On connait bien Alphonse Denis : homme politique (maire, conseiller régional, député), jardinier, acclimateur émérite, historien, promoteur de la ville d'Hyères, amateur de mondanités... Il eut pourtant une autre vie, avant de découvrir Hyères, une vie moins documentée dans laquelle, soldat, il voulut devenir écrivain...
En 1821, après avoir quitté l'armée faute de perspectives, Alphonse Denis (1794-1876) fréquente assidûment les salons parisiens où se mêlent écrivains, peintres, hommes politiques et femmes lettrée, issus de la bourgeoisie ou de la noblesse. On y parle parfois intrigues politiques mais surtout Belles-lettres, poésie et théâtre. Attiré par cette vie tout aussi intellectuelle que mondaine, Denis essaie de collaborer à diverses revues sans vraiment parvenir à s'imposer et se lance dans l'écriture d'une pièce de théâtre, une comédie en un acte et en vers qu'il intitule L'ami du mari ou La Bague et qui se veut être une comédie de mœurs.

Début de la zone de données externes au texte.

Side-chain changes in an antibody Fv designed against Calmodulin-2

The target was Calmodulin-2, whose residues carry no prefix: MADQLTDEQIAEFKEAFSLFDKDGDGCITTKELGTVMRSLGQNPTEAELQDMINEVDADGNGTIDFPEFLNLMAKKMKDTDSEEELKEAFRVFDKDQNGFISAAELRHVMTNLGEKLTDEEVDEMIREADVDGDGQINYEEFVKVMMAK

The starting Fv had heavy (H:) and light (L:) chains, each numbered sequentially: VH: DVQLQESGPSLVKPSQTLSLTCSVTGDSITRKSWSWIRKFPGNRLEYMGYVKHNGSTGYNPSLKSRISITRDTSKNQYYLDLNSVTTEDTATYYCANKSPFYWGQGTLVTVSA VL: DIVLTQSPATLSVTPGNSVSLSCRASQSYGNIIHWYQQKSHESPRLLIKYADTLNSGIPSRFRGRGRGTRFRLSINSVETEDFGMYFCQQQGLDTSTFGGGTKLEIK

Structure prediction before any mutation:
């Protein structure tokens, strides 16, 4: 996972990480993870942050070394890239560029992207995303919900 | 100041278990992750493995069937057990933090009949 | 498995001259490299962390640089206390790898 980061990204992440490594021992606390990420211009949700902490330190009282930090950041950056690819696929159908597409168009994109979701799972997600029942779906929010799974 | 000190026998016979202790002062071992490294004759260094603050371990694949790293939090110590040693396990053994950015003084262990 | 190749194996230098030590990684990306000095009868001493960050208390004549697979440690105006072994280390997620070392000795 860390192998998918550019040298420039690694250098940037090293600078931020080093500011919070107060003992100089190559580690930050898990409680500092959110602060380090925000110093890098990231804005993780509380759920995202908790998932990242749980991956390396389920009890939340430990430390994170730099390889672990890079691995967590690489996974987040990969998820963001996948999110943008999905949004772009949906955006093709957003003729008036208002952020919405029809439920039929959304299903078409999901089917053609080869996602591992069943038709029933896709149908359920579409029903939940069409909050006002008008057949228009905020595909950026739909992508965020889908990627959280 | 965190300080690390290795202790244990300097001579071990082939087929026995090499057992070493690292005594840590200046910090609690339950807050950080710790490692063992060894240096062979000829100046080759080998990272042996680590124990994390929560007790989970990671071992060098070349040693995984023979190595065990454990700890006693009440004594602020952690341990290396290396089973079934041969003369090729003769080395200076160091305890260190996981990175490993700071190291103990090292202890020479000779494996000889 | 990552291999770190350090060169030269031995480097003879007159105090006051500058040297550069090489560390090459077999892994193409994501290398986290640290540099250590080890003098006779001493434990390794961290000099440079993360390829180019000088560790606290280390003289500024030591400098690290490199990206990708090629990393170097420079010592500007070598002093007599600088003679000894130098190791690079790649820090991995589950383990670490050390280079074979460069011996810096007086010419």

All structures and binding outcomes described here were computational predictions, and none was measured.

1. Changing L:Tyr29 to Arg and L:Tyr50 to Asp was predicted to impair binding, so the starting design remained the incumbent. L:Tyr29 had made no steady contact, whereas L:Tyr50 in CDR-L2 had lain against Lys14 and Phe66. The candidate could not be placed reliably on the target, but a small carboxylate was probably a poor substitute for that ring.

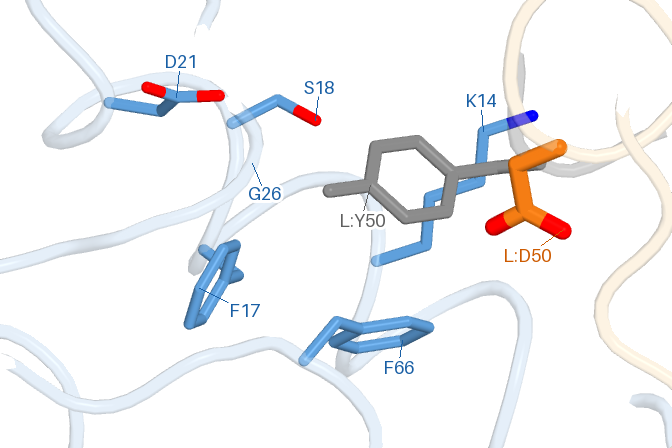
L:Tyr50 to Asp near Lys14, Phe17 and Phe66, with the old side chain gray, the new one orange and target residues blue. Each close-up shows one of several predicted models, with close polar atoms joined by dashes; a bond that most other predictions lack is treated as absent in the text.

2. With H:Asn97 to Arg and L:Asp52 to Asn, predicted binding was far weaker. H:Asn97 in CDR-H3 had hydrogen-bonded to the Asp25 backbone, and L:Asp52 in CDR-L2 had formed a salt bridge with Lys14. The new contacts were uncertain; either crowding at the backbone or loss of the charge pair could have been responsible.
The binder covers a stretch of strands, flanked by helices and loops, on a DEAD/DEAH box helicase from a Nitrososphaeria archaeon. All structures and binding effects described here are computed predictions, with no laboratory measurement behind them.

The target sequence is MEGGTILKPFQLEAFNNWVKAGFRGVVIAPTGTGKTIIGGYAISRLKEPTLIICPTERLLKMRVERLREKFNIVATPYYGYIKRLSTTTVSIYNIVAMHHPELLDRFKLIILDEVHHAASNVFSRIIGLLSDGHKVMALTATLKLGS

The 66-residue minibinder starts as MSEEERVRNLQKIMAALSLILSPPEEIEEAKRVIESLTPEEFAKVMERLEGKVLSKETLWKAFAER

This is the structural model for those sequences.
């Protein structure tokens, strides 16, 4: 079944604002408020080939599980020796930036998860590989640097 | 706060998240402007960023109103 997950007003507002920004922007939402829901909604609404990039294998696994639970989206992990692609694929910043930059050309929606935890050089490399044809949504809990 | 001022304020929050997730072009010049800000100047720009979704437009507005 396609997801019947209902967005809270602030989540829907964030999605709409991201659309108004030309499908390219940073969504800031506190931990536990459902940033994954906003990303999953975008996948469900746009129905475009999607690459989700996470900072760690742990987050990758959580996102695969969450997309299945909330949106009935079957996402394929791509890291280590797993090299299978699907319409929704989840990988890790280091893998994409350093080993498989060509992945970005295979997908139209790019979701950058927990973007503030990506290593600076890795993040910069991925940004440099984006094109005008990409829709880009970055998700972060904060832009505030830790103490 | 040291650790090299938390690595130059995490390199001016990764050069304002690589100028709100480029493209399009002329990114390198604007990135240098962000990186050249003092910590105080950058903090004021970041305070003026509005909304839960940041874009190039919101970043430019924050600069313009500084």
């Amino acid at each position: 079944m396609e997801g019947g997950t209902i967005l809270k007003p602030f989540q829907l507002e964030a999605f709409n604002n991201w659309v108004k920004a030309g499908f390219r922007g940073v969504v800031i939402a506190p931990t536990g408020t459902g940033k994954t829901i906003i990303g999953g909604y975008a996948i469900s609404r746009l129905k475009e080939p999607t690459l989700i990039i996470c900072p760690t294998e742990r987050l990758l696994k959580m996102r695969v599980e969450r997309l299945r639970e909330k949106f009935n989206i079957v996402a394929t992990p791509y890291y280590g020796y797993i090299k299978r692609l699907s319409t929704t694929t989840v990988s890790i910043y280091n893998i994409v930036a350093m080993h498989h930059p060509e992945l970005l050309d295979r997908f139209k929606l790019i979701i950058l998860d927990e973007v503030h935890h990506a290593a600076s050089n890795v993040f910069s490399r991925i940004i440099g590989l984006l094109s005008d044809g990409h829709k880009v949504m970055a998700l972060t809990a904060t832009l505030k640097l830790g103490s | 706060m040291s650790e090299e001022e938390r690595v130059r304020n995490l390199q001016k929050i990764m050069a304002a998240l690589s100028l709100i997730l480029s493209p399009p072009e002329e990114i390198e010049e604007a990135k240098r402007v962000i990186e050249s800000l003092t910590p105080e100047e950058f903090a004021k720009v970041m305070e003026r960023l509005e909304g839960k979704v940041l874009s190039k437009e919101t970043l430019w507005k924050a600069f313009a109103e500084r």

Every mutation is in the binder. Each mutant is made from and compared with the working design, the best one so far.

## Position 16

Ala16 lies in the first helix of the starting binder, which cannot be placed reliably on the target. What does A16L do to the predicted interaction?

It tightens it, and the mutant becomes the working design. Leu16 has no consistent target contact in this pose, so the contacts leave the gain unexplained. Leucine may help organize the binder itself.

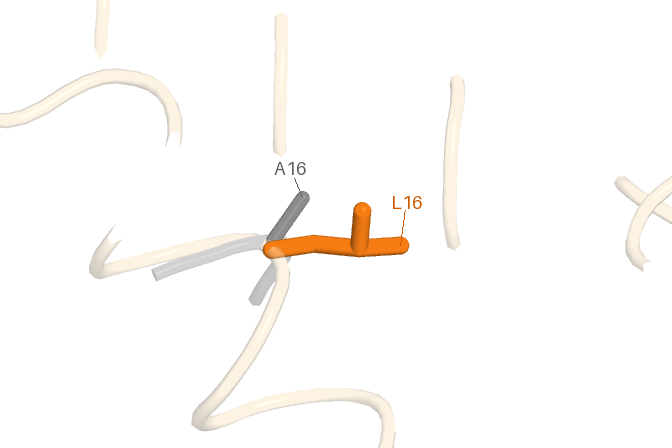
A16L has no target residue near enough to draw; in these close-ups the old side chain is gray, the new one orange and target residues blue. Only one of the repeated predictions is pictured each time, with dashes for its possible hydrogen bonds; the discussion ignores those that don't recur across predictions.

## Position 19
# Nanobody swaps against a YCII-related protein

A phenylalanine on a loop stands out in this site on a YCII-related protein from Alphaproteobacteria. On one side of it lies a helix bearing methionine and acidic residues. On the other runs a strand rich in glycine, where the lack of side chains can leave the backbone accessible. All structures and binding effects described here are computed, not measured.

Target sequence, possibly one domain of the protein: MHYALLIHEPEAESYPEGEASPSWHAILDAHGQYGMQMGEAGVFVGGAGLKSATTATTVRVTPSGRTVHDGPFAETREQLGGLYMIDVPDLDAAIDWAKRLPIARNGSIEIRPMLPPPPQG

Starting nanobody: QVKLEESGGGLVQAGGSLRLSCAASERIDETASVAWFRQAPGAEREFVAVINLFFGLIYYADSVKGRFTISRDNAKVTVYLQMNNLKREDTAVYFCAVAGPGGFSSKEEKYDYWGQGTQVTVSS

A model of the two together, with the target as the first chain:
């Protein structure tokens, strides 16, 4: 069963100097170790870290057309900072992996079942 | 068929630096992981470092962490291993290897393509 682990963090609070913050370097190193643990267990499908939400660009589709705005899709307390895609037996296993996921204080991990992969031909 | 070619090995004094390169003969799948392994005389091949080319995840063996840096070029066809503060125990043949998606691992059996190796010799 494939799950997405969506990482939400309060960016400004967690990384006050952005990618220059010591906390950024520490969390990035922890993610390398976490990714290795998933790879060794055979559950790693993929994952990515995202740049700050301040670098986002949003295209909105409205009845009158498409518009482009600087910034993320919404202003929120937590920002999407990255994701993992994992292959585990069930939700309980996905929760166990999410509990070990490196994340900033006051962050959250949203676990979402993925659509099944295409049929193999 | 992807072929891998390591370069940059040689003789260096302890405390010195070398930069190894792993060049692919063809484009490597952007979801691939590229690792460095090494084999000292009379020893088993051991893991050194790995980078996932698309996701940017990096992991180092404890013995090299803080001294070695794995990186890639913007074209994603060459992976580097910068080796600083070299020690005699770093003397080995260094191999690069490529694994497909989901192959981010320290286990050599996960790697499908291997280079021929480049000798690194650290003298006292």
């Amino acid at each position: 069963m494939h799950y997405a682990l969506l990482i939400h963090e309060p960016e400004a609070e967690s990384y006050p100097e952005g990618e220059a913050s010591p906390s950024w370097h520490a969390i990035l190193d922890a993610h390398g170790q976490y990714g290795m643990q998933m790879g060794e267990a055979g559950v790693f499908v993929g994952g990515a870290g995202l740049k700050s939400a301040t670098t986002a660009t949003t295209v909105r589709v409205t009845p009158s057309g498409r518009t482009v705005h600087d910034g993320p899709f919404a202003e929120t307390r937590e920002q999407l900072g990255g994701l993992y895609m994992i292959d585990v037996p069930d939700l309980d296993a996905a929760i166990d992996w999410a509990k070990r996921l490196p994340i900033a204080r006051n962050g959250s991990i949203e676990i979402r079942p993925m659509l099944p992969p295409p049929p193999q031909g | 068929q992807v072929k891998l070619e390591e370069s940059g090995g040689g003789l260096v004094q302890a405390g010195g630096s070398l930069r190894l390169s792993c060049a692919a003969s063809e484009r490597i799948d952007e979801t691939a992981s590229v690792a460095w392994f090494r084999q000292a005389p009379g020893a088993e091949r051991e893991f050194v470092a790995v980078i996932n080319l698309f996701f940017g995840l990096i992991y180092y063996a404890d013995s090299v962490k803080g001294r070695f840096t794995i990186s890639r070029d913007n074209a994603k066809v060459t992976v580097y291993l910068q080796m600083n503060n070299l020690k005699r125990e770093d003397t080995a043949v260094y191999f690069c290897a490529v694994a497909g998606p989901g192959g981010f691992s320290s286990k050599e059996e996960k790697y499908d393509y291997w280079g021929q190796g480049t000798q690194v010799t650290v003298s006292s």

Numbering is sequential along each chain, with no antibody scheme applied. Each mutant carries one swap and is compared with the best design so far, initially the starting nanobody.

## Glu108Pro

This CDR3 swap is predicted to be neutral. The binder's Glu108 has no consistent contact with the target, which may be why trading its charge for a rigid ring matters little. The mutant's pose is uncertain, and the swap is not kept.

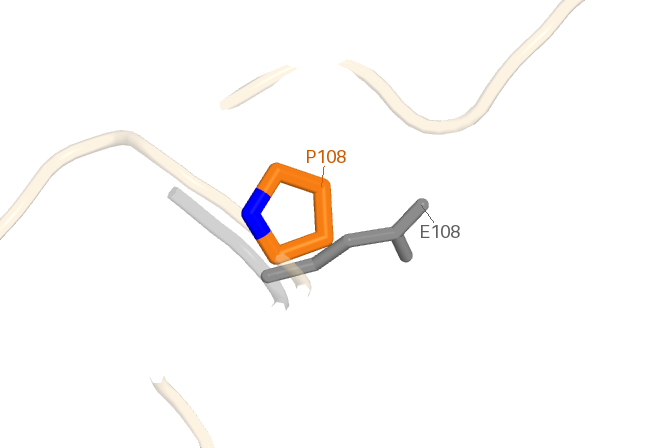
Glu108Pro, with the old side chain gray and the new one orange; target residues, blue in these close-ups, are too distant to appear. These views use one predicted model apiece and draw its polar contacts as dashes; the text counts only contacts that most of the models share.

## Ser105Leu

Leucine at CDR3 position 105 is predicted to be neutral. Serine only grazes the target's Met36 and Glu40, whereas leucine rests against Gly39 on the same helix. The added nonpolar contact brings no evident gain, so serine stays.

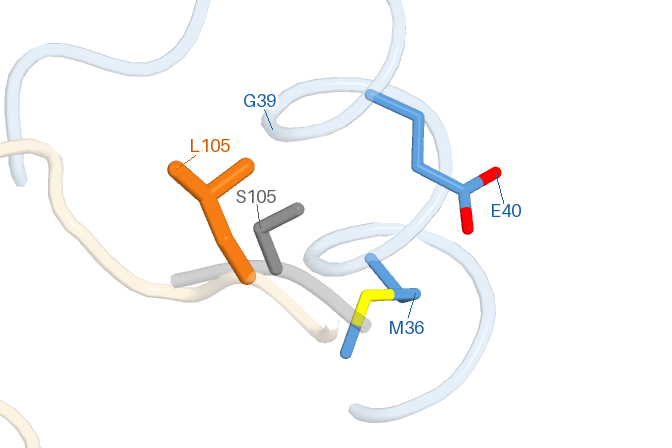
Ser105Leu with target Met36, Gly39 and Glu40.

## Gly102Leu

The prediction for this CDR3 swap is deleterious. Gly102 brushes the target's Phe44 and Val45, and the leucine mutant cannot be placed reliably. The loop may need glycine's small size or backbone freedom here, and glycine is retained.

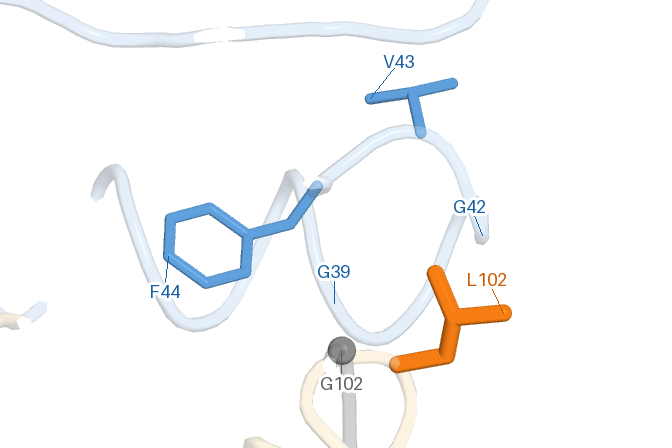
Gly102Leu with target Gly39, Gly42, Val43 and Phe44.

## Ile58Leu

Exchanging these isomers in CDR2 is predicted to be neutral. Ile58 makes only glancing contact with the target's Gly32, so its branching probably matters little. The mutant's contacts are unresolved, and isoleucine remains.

Page de titre du manuscrit
L'intrigue en est fort simple : Le brillant Florville cherche à séduire Evelina, femme d'Alfred Dorfeuil, son ami. Ce dernier, marié depuis deux ans, a porté ses hommages à une baronne, qui reçoit en même temps ceux de Florville, et qui donne à celui-ci une bague, le présent même de Dorfeuil. Evelina, s'apercevant que son mari n'a plus ce bijou qu'il a reçu d'elle, conçoit des soupçons, que les réponses embarrassées d'Alfred ne confirment que trop. Pour corriger son mari , elle affecte de recevoir avec plaisir les visites assidues de Florville, au doigt duquel elle retrouve la bague. Dorfeuil, devenu jaloux, sent renaître son amour et sa tendresse passée, et jure de ne plus jamais être volage ; tandis que son soi-disant ami est éconduit avec une leçon de la sage Evelina et disparaît.
Après plusieurs refus, la pièce est finalement jouée au Second Théâtre-Français (désormais Théâtre de l'Odéon) le 12 mars 1822. Les critiques sont partagés. Certains parlent d'un manque d'élégance, d'autres reproche à Denis l'absence de châtiment pour le séducteur Florville ou un manque de fond malgré une joli écriture. Denis fait éditer le livret à Paris mais la pièce ne lui apportera pas la renommée escomptée. Il renonce alors à l'écriture et ses ambitions ne En 1824, il découvre Hyères et s'y installe.
Devenu maire de la ville en 1830, Alphonse Denis, s'attelle au développement du tourisme d’hiver de luxe à travers, notamment, la modernisation de la ville et la mise en place d’une politique culturelle ambitieuse. Alphonse Denis finance alors, en 1834, avec sa propre fortune, la construction d’un théâtre à l'italienne sur une parcelle de terrain qu'il offre à la ville. Il faut dire qu'à cette époque, Hyères manque encore d'infrastructures touristiques et il n’existe pas dans la ville de lieux de spectacles destinés aux hivernants qui résident à Hyères chaque année entre les mois d’octobre et d’avril. Le théâtre - qui prendra le nom de Denis à la mort de celui-ci - accueille alors des opérettes et des opéras comiques, en conformité avec les goûts de l'époque en matière de spectacle. L'émergence d'autres structures de loisirs (le Grand Casino), puis l'évolution des pratiques culturelles des hyérois et des touristes le condamnent un temps à l'indifférence. Réhabilité, rénové, le théâtre Denis retrouve à la fin du 20e siècle son lustre d'antan et redevient un des éléments important de la vie culturelle à Hyères. Deux siècles après sa rédaction, L'ami du mari ou La Bague n'y a jamais été jouée. Le manuscrit de la pièce est quant à lui conservé dans les Réserves de la médiathèque et peut être consulté en ligne.
L'ami du marie ou La Bague
Manuscrit d'Alphonse Denis
Reliure percaline rouge, format à l'italienne (22 x 29 cm), 21 feuillets rédigés recto-verso.